Directions for this task: Scan the material for the word "stranded" and copy each line where it occurs.

Material provided:
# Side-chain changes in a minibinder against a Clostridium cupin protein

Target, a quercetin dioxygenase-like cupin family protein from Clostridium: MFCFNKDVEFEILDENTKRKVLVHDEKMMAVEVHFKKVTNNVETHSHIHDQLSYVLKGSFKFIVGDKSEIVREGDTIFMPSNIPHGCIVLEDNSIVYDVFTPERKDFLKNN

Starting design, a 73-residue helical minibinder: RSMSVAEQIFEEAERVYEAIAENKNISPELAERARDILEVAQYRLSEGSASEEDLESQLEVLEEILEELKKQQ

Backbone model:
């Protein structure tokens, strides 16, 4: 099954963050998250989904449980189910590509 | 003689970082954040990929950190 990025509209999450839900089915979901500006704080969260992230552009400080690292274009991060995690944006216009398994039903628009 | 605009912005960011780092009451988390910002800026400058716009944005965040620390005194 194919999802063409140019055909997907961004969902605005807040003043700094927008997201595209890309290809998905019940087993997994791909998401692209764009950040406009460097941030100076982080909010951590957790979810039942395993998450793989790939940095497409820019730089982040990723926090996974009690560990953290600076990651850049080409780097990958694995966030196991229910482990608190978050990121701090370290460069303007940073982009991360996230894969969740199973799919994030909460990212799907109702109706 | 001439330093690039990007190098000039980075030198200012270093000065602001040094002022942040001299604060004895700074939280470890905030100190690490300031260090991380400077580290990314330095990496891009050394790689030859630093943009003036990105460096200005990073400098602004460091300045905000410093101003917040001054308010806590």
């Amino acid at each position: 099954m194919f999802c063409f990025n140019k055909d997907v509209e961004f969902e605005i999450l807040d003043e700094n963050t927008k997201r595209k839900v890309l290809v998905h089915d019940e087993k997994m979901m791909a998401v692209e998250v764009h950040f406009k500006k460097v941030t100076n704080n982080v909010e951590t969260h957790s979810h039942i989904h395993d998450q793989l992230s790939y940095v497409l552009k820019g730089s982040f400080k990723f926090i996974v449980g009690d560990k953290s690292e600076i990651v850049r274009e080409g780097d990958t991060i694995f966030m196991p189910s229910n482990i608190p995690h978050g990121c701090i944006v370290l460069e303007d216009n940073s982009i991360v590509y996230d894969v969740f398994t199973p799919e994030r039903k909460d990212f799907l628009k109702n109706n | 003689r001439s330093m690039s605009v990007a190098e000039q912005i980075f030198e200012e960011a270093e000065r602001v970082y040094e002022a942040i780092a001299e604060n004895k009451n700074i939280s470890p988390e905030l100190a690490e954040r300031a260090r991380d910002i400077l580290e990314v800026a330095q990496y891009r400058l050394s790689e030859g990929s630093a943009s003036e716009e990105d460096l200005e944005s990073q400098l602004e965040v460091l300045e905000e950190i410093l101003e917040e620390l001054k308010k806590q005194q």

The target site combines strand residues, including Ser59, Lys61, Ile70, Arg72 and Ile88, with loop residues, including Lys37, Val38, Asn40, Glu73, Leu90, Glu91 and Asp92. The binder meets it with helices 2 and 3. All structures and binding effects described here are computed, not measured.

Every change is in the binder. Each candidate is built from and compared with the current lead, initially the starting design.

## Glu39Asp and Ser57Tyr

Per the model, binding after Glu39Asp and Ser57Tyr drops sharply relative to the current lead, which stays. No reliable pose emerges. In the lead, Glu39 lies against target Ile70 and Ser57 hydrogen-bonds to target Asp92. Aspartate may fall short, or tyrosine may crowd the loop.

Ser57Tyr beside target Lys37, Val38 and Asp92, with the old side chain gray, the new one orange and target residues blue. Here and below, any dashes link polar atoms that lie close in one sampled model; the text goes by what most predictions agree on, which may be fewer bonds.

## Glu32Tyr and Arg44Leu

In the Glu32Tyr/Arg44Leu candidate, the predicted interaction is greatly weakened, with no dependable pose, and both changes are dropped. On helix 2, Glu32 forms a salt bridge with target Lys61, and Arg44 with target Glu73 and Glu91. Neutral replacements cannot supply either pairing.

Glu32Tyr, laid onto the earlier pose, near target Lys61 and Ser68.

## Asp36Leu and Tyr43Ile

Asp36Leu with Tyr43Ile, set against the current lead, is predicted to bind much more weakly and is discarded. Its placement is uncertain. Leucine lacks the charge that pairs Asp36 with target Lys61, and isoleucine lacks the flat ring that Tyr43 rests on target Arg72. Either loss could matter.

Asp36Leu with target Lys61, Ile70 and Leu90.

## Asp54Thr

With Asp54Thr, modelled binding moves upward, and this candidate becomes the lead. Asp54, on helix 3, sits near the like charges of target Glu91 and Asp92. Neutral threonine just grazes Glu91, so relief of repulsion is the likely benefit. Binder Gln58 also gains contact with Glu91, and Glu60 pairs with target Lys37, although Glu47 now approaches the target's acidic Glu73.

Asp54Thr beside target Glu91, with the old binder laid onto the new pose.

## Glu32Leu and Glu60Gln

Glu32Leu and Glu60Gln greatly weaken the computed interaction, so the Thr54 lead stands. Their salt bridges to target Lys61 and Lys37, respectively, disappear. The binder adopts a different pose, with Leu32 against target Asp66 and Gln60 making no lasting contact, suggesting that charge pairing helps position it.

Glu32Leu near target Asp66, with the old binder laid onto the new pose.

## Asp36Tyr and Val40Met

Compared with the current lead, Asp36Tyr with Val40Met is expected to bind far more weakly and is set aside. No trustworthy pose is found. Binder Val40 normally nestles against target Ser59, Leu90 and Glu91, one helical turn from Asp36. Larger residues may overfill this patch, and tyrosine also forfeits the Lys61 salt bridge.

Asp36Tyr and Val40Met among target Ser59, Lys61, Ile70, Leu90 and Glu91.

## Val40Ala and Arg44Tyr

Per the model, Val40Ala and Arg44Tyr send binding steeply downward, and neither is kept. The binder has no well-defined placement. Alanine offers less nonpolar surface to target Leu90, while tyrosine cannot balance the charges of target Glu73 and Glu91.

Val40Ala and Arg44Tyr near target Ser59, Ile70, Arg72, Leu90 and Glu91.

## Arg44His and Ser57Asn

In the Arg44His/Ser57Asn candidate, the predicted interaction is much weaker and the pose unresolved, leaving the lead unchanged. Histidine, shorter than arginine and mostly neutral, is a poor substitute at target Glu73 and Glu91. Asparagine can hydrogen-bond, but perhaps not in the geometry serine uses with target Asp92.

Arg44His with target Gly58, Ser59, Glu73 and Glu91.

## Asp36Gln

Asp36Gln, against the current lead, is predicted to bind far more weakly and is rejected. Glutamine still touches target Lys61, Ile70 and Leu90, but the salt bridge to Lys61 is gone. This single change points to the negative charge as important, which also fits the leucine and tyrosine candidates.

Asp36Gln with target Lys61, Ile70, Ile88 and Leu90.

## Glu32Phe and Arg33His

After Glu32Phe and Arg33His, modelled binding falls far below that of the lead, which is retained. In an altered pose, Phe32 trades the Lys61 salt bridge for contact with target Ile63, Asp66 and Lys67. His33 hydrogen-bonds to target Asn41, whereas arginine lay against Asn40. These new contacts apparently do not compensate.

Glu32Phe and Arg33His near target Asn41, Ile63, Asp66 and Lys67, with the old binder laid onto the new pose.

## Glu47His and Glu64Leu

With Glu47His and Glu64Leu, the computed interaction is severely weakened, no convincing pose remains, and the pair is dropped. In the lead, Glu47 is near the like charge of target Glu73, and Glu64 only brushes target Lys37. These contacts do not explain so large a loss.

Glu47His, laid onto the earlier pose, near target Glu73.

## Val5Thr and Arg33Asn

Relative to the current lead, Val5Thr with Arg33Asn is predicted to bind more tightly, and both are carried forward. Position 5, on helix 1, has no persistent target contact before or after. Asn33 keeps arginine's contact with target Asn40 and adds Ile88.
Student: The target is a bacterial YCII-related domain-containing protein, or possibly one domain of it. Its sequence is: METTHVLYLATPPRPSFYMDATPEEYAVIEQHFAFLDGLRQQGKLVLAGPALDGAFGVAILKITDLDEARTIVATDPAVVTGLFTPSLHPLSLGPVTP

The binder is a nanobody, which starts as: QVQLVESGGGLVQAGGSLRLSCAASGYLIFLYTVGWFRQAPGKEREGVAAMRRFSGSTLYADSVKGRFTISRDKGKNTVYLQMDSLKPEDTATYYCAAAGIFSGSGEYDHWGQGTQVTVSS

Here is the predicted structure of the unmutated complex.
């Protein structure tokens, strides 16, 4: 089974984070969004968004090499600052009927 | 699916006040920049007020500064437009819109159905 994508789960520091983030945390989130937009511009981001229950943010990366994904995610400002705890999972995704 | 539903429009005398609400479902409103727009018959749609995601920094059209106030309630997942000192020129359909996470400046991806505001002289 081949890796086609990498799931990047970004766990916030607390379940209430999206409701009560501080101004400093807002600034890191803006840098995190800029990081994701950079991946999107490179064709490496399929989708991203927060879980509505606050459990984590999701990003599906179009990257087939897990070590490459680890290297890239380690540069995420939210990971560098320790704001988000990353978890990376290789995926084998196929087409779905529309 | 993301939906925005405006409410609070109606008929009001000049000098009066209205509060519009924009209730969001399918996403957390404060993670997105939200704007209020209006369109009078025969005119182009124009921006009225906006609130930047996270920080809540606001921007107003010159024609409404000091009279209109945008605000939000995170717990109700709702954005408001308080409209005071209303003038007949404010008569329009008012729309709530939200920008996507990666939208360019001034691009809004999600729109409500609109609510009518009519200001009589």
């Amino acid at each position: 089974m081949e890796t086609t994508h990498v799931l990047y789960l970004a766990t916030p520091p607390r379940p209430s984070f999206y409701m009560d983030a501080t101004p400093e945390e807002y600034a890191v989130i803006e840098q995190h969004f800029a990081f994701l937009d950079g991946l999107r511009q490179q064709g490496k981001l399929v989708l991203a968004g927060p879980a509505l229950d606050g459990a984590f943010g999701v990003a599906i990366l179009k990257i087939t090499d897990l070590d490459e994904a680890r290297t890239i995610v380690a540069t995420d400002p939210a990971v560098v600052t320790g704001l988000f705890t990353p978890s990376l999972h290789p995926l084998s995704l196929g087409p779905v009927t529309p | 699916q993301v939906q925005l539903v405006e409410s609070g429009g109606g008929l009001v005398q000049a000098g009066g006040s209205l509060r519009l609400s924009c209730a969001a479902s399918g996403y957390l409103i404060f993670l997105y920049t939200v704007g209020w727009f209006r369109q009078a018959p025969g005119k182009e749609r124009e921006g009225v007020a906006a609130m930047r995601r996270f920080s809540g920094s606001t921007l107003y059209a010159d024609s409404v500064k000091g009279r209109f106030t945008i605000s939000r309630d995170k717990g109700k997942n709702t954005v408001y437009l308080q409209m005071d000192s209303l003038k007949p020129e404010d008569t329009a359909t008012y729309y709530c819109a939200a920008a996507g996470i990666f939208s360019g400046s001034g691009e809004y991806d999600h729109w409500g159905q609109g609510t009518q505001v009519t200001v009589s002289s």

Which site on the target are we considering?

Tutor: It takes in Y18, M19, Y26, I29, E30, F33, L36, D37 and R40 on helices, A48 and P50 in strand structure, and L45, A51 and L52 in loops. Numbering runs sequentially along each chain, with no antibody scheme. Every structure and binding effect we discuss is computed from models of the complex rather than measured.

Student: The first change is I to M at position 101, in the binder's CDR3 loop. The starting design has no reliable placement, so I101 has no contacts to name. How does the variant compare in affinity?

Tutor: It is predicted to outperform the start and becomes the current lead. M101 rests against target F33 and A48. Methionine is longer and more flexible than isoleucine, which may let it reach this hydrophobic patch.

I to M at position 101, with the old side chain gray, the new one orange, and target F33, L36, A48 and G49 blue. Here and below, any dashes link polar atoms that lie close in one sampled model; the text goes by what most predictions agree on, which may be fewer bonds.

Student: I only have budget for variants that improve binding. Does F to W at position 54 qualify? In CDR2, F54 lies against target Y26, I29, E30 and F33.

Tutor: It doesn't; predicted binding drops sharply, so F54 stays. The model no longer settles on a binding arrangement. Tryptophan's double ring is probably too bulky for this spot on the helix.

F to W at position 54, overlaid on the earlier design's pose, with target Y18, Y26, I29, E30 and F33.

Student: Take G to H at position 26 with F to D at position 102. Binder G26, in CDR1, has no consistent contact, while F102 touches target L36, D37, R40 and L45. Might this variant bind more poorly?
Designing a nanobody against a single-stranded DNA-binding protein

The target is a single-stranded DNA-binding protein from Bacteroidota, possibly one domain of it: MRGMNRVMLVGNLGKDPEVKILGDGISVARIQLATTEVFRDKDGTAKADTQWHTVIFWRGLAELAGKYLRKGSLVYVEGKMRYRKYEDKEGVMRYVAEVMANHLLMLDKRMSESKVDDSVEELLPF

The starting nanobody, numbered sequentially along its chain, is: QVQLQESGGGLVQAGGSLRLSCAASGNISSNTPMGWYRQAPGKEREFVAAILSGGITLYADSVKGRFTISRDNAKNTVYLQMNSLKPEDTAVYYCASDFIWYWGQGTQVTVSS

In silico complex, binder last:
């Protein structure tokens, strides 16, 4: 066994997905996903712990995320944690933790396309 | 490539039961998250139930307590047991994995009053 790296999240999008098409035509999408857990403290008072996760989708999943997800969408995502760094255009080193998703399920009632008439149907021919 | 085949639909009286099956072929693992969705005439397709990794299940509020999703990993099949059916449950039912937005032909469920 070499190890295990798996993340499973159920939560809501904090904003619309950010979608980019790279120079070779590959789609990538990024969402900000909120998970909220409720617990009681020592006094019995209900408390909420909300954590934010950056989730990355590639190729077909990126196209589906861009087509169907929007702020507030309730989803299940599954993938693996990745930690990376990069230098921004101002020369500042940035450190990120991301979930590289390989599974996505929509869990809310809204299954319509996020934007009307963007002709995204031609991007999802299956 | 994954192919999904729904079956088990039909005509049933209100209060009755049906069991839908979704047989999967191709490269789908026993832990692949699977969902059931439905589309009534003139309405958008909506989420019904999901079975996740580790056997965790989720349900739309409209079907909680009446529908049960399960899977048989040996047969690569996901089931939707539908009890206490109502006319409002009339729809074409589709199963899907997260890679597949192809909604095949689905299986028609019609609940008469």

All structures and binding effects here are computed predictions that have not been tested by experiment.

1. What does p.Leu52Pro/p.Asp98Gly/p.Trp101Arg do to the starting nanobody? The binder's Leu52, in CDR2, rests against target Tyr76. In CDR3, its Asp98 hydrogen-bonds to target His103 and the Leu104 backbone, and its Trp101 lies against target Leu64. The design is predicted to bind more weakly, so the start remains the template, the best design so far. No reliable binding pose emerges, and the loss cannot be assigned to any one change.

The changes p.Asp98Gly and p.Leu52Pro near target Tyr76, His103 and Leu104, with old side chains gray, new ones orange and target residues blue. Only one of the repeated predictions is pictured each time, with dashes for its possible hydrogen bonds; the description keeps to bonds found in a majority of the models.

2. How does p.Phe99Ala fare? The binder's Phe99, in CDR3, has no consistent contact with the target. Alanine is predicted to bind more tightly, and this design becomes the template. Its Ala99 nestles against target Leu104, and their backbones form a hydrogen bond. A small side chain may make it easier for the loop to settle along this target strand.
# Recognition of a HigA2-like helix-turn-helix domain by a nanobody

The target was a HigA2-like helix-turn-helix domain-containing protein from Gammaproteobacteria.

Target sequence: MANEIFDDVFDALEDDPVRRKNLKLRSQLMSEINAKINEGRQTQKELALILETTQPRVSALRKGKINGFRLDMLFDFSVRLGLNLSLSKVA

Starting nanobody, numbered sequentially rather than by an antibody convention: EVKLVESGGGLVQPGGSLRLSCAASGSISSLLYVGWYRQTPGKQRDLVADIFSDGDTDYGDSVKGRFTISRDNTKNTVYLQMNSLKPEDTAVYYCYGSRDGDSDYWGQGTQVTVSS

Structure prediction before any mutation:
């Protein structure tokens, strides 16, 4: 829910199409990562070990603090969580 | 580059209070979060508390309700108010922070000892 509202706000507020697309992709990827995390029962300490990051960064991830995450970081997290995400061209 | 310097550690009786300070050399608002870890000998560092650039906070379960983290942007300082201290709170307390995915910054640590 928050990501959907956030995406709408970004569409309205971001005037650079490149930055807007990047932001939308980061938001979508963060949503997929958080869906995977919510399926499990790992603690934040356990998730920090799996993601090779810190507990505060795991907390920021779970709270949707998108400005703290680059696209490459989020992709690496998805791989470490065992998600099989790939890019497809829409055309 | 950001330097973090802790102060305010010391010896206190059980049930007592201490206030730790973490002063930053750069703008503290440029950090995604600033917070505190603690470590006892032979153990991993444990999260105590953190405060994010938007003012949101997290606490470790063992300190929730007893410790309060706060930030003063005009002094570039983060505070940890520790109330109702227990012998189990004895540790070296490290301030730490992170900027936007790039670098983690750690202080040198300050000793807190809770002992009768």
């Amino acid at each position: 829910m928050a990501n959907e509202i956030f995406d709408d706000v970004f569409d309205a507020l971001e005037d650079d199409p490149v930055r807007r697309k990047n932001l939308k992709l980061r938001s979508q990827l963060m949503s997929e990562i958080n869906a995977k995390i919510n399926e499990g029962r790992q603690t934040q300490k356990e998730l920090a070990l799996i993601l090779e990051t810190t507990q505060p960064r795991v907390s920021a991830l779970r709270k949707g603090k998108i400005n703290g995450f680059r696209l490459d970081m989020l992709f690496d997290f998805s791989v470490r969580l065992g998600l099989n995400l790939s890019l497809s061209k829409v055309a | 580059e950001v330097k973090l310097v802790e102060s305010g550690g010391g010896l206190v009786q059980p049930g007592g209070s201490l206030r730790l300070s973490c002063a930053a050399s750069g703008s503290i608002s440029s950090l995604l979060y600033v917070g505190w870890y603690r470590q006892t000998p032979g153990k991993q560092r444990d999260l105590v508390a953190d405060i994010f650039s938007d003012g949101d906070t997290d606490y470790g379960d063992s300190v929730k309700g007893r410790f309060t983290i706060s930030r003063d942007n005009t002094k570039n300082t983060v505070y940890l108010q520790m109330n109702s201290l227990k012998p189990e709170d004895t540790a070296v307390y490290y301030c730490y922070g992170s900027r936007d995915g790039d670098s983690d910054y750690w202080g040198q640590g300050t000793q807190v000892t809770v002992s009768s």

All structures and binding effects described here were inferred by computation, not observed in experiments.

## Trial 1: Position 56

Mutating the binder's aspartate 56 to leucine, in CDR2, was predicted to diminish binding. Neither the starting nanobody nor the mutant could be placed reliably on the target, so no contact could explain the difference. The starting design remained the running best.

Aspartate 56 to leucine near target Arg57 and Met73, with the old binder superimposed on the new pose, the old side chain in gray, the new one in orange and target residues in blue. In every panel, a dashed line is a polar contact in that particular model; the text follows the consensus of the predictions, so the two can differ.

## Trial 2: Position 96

Exercise output:
Designing a nanobody against a single-stranded DNA-binding protein
The target is a single-stranded DNA-binding protein from Bacteroidota, possibly one domain of it: MRGMNRVMLVGNLGKDPEVKILGDGISVARIQLATTEVFRDKDGTAKADTQWHTVIFWRGLAELAGKYLRKGSLVYVEGKMRYRKYEDKEGVMRYVAEVMANHLLMLDKRMSESKVDDSVEELLPF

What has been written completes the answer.